■ **YOUR INSTRUCTIONS**: Copy each of the entries below faithfully, setting aside any pictures.

################

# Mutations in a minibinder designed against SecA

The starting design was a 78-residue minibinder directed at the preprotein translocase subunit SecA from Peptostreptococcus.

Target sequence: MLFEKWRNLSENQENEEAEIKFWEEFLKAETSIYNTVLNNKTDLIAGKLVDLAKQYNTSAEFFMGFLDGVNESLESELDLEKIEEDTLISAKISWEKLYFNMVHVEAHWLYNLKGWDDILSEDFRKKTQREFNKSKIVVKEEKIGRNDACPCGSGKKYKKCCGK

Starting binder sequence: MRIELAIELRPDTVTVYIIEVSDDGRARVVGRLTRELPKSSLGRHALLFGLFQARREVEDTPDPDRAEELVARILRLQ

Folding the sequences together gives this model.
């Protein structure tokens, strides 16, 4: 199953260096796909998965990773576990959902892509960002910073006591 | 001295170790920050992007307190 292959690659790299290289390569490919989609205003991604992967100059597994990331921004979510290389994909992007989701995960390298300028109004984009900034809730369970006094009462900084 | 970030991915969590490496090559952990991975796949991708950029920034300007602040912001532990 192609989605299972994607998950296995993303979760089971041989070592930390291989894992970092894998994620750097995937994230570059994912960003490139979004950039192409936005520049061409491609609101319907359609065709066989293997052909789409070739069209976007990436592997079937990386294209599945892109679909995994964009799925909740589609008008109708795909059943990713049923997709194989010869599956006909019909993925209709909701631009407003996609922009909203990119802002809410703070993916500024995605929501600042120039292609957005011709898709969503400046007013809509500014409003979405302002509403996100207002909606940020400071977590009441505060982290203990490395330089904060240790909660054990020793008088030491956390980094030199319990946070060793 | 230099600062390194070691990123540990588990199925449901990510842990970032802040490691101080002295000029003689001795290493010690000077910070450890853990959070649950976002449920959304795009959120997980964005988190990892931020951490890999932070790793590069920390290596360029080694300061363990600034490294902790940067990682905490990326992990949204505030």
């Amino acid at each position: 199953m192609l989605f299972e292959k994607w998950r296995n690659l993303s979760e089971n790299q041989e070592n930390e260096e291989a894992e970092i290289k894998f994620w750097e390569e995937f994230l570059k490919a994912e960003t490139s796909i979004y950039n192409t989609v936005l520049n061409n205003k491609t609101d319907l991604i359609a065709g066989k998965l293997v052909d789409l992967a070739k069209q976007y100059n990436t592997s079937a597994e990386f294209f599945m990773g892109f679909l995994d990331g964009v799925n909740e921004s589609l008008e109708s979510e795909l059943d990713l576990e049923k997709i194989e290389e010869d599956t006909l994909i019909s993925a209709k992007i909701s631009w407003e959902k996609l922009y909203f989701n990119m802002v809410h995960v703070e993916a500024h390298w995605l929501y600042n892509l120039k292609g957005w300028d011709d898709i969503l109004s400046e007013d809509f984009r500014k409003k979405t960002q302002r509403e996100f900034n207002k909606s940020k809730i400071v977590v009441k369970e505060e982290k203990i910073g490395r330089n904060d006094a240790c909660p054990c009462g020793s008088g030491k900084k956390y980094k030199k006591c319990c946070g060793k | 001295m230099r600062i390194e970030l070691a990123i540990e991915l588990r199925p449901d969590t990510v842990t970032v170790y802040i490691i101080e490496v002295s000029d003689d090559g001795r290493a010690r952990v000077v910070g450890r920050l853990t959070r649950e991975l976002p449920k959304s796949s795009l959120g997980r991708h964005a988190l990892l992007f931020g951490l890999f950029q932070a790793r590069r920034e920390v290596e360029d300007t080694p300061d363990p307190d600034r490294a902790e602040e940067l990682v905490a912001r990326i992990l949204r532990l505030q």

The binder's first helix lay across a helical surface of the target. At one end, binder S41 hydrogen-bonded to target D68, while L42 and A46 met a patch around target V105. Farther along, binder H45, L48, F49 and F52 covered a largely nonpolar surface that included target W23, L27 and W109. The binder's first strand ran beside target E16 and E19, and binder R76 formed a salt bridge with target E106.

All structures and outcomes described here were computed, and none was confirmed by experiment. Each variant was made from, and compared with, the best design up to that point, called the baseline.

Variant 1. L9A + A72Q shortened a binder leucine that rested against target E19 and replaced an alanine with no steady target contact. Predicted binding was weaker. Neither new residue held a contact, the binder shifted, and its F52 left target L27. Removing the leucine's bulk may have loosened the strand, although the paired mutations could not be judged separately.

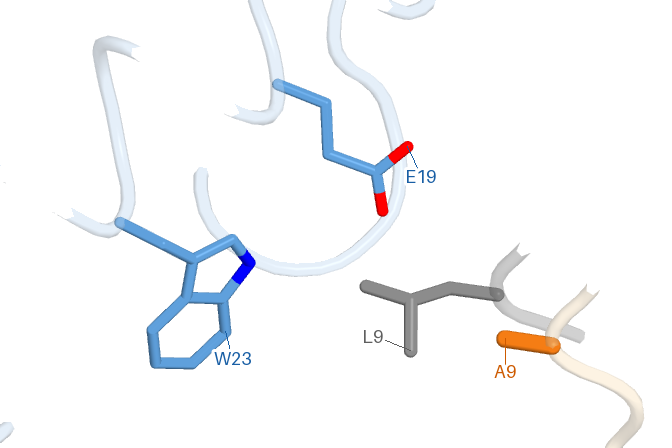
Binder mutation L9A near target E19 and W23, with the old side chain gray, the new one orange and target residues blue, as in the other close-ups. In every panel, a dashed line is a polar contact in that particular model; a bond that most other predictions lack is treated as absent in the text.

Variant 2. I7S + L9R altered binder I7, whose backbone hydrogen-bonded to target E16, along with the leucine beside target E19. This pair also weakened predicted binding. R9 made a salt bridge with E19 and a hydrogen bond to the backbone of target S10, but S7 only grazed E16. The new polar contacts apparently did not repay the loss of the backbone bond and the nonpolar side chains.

################

■ **RESULT OF THIS TASK**:
# Mutations in a minibinder designed against SecA

The starting design was a 78-residue minibinder directed at the preprotein translocase subunit SecA from Peptostreptococcus.

Target sequence: MLFEKWRNLSENQENEEAEIKFWEEFLKAETSIYNTVLNNKTDLIAGKLVDLAKQYNTSAEFFMGFLDGVNESLESELDLEKIEEDTLISAKISWEKLYFNMVHVEAHWLYNLKGWDDILSEDFRKKTQREFNKSKIVVKEEKIGRNDACPCGSGKKYKKCCGK

Starting binder sequence: MRIELAIELRPDTVTVYIIEVSDDGRARVVGRLTRELPKSSLGRHALLFGLFQARREVEDTPDPDRAEELVARILRLQ

Folding the sequences together gives this model.
């Protein structure tokens, strides 16, 4: 199953260096796909998965990773576990959902892509960002910073006591 | 001295170790920050992007307190 292959690659790299290289390569490919989609205003991604992967100059597994990331921004979510290389994909992007989701995960390298300028109004984009900034809730369970006094009462900084 | 970030991915969590490496090559952990991975796949991708950029920034300007602040912001532990 192609989605299972994607998950296995993303979760089971041989070592930390291989894992970092894998994620750097995937994230570059994912960003490139979004950039192409936005520049061409491609609101319907359609065709066989293997052909789409070739069209976007990436592997079937990386294209599945892109679909995994964009799925909740589609008008109708795909059943990713049923997709194989010869599956006909019909993925209709909701631009407003996609922009909203990119802002809410703070993916500024995605929501600042120039292609957005011709898709969503400046007013809509500014409003979405302002509403996100207002909606940020400071977590009441505060982290203990490395330089904060240790909660054990020793008088030491956390980094030199319990946070060793 | 230099600062390194070691990123540990588990199925449901990510842990970032802040490691101080002295000029003689001795290493010690000077910070450890853990959070649950976002449920959304795009959120997980964005988190990892931020951490890999932070790793590069920390290596360029080694300061363990600034490294902790940067990682905490990326992990949204505030």
């Amino acid at each position: 199953m192609l989605f299972e292959k994607w998950r296995n690659l993303s979760e089971n790299q041989e070592n930390e260096e291989a894992e970092i290289k894998f994620w750097e390569e995937f994230l570059k490919a994912e960003t490139s796909i979004y950039n192409t989609v936005l520049n061409n205003k491609t609101d319907l991604i359609a065709g066989k998965l293997v052909d789409l992967a070739k069209q976007y100059n990436t592997s079937a597994e990386f294209f599945m990773g892109f679909l995994d990331g964009v799925n909740e921004s589609l008008e109708s979510e795909l059943d990713l576990e049923k997709i194989e290389e010869d599956t006909l994909i019909s993925a209709k992007i909701s631009w407003e959902k996609l922009y909203f989701n990119m802002v809410h995960v703070e993916a500024h390298w995605l929501y600042n892509l120039k292609g957005w300028d011709d898709i969503l109004s400046e007013d809509f984009r500014k409003k979405t960002q302002r509403e996100f900034n207002k909606s940020k809730i400071v977590v009441k369970e505060e982290k203990i910073g490395r330089n904060d006094a240790c909660p054990c009462g020793s008088g030491k900084k956390y980094k030199k006591c319990c946070g060793k | 001295m230099r600062i390194e970030l070691a990123i540990e991915l588990r199925p449901d969590t990510v842990t970032v170790y802040i490691i101080e490496v002295s000029d003689d090559g001795r290493a010690r952990v000077v910070g450890r920050l853990t959070r649950e991975l976002p449920k959304s796949s795009l959120g997980r991708h964005a988190l990892l992007f931020g951490l890999f950029q932070a790793r590069r920034e920390v290596e360029d300007t080694p300061d363990p307190d600034r490294a902790e602040e940067l990682v905490a912001r990326i992990l949204r532990l505030q």

The binder's first helix lay across a helical surface of the target. At one end, binder S41 hydrogen-bonded to target D68, while L42 and A46 met a patch around target V105. Farther along, binder H45, L48, F49 and F52 covered a largely nonpolar surface that included target W23, L27 and W109. The binder's first strand ran beside target E16 and E19, and binder R76 formed a salt bridge with target E106.

All structures and outcomes described here were computed, and none was confirmed by experiment. Each variant was made from, and compared with, the best design up to that point, called the baseline.

Variant 1. L9A + A72Q shortened a binder leucine that rested against target E19 and replaced an alanine with no steady target contact. Predicted binding was weaker. Neither new residue held a contact, the binder shifted, and its F52 left target L27. Removing the leucine's bulk may have loosened the strand, although the paired mutations could not be judged separately.

Binder mutation L9A near target E19 and W23, with the old side chain gray, the new one orange and target residues blue, as in the other close-ups. In every panel, a dashed line is a polar contact in that particular model; a bond that most other predictions lack is treated as absent in the text.

Variant 2. I7S + L9R altered binder I7, whose backbone hydrogen-bonded to target E16, along with the leucine beside target E19. This pair also weakened predicted binding. R9 made a salt bridge with E19 and a hydrogen bond to the backbone of target S10, but S7 only grazed E16. The new polar contacts apparently did not repay the loss of the backbone bond and the nonpolar side chains.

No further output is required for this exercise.